> What is required: If a record holds a picture, leave the picture out and copy everything else exactly.

-- Input follows --

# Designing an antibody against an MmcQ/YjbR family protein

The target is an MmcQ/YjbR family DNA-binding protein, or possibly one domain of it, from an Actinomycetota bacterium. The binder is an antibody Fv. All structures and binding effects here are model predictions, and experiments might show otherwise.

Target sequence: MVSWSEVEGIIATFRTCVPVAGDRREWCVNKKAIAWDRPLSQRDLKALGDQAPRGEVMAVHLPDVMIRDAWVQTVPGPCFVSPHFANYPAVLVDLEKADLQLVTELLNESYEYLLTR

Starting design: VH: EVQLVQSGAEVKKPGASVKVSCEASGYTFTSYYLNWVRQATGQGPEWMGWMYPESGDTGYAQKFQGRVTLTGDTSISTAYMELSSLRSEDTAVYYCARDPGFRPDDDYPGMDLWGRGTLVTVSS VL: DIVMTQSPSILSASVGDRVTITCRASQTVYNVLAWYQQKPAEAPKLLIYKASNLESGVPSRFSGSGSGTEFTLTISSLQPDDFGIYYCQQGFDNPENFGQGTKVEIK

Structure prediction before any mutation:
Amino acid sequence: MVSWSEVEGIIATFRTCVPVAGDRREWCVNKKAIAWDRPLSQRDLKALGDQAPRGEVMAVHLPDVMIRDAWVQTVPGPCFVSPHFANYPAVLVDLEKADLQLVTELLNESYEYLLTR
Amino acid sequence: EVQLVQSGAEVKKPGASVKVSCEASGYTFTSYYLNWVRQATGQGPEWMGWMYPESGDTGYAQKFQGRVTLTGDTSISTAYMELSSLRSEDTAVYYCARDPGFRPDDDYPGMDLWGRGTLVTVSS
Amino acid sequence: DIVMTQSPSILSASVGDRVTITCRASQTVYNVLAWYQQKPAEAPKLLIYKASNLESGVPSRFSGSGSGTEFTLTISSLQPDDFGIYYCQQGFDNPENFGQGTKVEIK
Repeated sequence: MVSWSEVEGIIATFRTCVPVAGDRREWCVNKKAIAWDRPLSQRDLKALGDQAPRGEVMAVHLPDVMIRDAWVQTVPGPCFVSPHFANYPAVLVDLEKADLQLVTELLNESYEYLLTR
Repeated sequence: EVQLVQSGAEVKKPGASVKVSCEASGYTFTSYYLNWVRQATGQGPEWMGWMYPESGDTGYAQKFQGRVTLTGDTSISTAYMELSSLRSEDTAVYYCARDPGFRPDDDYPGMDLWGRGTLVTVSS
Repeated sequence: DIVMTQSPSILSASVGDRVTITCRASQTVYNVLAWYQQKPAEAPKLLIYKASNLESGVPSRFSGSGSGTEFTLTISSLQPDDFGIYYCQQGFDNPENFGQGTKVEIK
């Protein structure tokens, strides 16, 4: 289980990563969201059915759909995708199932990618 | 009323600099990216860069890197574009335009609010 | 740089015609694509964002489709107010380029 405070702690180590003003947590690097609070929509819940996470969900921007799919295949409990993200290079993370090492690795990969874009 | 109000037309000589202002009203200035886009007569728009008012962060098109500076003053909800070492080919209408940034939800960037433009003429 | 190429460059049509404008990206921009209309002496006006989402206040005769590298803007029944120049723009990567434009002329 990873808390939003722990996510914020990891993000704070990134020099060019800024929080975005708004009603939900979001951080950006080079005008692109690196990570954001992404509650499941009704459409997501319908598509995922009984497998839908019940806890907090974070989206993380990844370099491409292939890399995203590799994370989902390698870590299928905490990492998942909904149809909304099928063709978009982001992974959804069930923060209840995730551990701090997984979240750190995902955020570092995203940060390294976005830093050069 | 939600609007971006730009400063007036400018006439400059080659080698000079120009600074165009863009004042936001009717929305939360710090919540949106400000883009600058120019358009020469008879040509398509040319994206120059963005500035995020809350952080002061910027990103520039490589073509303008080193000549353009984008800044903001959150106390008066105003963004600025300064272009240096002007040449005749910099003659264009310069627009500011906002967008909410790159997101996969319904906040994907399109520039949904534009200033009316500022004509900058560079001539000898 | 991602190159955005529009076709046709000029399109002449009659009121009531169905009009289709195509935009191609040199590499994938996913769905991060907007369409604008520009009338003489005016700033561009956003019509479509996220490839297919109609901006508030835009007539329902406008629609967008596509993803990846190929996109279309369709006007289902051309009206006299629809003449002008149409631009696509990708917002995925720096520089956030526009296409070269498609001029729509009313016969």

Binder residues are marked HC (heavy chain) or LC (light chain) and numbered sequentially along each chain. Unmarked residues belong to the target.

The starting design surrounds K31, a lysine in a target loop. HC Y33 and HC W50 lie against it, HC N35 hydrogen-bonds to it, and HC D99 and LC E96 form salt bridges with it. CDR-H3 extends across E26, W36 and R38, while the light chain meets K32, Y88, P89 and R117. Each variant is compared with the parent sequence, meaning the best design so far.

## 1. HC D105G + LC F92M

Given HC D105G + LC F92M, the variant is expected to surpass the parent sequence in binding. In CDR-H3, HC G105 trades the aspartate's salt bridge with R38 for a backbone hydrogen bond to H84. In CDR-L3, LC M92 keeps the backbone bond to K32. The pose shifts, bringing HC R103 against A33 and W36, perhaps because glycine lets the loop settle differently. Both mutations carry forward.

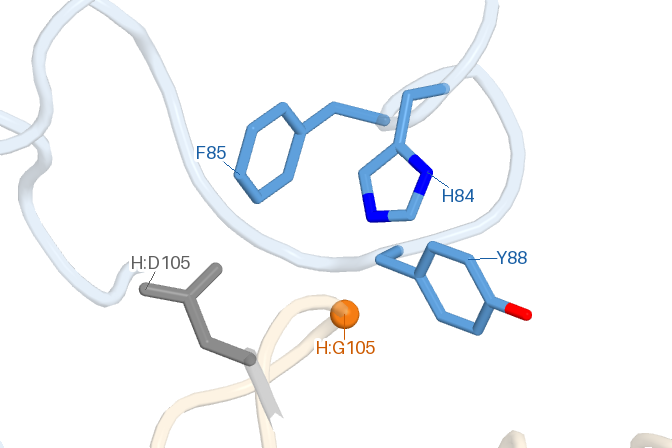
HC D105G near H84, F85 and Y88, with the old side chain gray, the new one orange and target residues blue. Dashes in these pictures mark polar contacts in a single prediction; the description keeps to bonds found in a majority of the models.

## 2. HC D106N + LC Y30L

-- Input concluded --

> Task solution:
# Designing an antibody against an MmcQ/YjbR family protein

The target is an MmcQ/YjbR family DNA-binding protein, or possibly one domain of it, from an Actinomycetota bacterium. The binder is an antibody Fv. All structures and binding effects here are model predictions, and experiments might show otherwise.

Target sequence: MVSWSEVEGIIATFRTCVPVAGDRREWCVNKKAIAWDRPLSQRDLKALGDQAPRGEVMAVHLPDVMIRDAWVQTVPGPCFVSPHFANYPAVLVDLEKADLQLVTELLNESYEYLLTR

Starting design: VH: EVQLVQSGAEVKKPGASVKVSCEASGYTFTSYYLNWVRQATGQGPEWMGWMYPESGDTGYAQKFQGRVTLTGDTSISTAYMELSSLRSEDTAVYYCARDPGFRPDDDYPGMDLWGRGTLVTVSS VL: DIVMTQSPSILSASVGDRVTITCRASQTVYNVLAWYQQKPAEAPKLLIYKASNLESGVPSRFSGSGSGTEFTLTISSLQPDDFGIYYCQQGFDNPENFGQGTKVEIK

Structure prediction before any mutation:
Amino acid sequence: MVSWSEVEGIIATFRTCVPVAGDRREWCVNKKAIAWDRPLSQRDLKALGDQAPRGEVMAVHLPDVMIRDAWVQTVPGPCFVSPHFANYPAVLVDLEKADLQLVTELLNESYEYLLTR
Amino acid sequence: EVQLVQSGAEVKKPGASVKVSCEASGYTFTSYYLNWVRQATGQGPEWMGWMYPESGDTGYAQKFQGRVTLTGDTSISTAYMELSSLRSEDTAVYYCARDPGFRPDDDYPGMDLWGRGTLVTVSS
Amino acid sequence: DIVMTQSPSILSASVGDRVTITCRASQTVYNVLAWYQQKPAEAPKLLIYKASNLESGVPSRFSGSGSGTEFTLTISSLQPDDFGIYYCQQGFDNPENFGQGTKVEIK
Repeated sequence: MVSWSEVEGIIATFRTCVPVAGDRREWCVNKKAIAWDRPLSQRDLKALGDQAPRGEVMAVHLPDVMIRDAWVQTVPGPCFVSPHFANYPAVLVDLEKADLQLVTELLNESYEYLLTR
Repeated sequence: EVQLVQSGAEVKKPGASVKVSCEASGYTFTSYYLNWVRQATGQGPEWMGWMYPESGDTGYAQKFQGRVTLTGDTSISTAYMELSSLRSEDTAVYYCARDPGFRPDDDYPGMDLWGRGTLVTVSS
Repeated sequence: DIVMTQSPSILSASVGDRVTITCRASQTVYNVLAWYQQKPAEAPKLLIYKASNLESGVPSRFSGSGSGTEFTLTISSLQPDDFGIYYCQQGFDNPENFGQGTKVEIK
């Protein structure tokens, strides 16, 4: 289980990563969201059915759909995708199932990618 | 009323600099990216860069890197574009335009609010 | 740089015609694509964002489709107010380029 405070702690180590003003947590690097609070929509819940996470969900921007799919295949409990993200290079993370090492690795990969874009 | 109000037309000589202002009203200035886009007569728009008012962060098109500076003053909800070492080919209408940034939800960037433009003429 | 190429460059049509404008990206921009209309002496006006989402206040005769590298803007029944120049723009990567434009002329 990873808390939003722990996510914020990891993000704070990134020099060019800024929080975005708004009603939900979001951080950006080079005008692109690196990570954001992404509650499941009704459409997501319908598509995922009984497998839908019940806890907090974070989206993380990844370099491409292939890399995203590799994370989902390698870590299928905490990492998942909904149809909304099928063709978009982001992974959804069930923060209840995730551990701090997984979240750190995902955020570092995203940060390294976005830093050069 | 939600609007971006730009400063007036400018006439400059080659080698000079120009600074165009863009004042936001009717929305939360710090919540949106400000883009600058120019358009020469008879040509398509040319994206120059963005500035995020809350952080002061910027990103520039490589073509303008080193000549353009984008800044903001959150106390008066105003963004600025300064272009240096002007040449005749910099003659264009310069627009500011906002967008909410790159997101996969319904906040994907399109520039949904534009200033009316500022004509900058560079001539000898 | 991602190159955005529009076709046709000029399109002449009659009121009531169905009009289709195509935009191609040199590499994938996913769905991060907007369409604008520009009338003489005016700033561009956003019509479509996220490839297919109609901006508030835009007539329902406008629609967008596509993803990846190929996109279309369709006007289902051309009206006299629809003449002008149409631009696509990708917002995925720096520089956030526009296409070269498609001029729509009313016969």

Binder residues are marked HC (heavy chain) or LC (light chain) and numbered sequentially along each chain. Unmarked residues belong to the target.

The starting design surrounds K31, a lysine in a target loop. HC Y33 and HC W50 lie against it, HC N35 hydrogen-bonds to it, and HC D99 and LC E96 form salt bridges with it. CDR-H3 extends across E26, W36 and R38, while the light chain meets K32, Y88, P89 and R117. Each variant is compared with the parent sequence, meaning the best design so far.

## 1. HC D105G + LC F92M

Given HC D105G + LC F92M, the variant is expected to surpass the parent sequence in binding. In CDR-H3, HC G105 trades the aspartate's salt bridge with R38 for a backbone hydrogen bond to H84. In CDR-L3, LC M92 keeps the backbone bond to K32. The pose shifts, bringing HC R103 against A33 and W36, perhaps because glycine lets the loop settle differently. Both mutations carry forward.

HC D105G near H84, F85 and Y88, with the old side chain gray, the new one orange and target residues blue. Dashes in these pictures mark polar contacts in a single prediction; the description keeps to bonds found in a majority of the models.

## 2. HC D106N + LC Y30L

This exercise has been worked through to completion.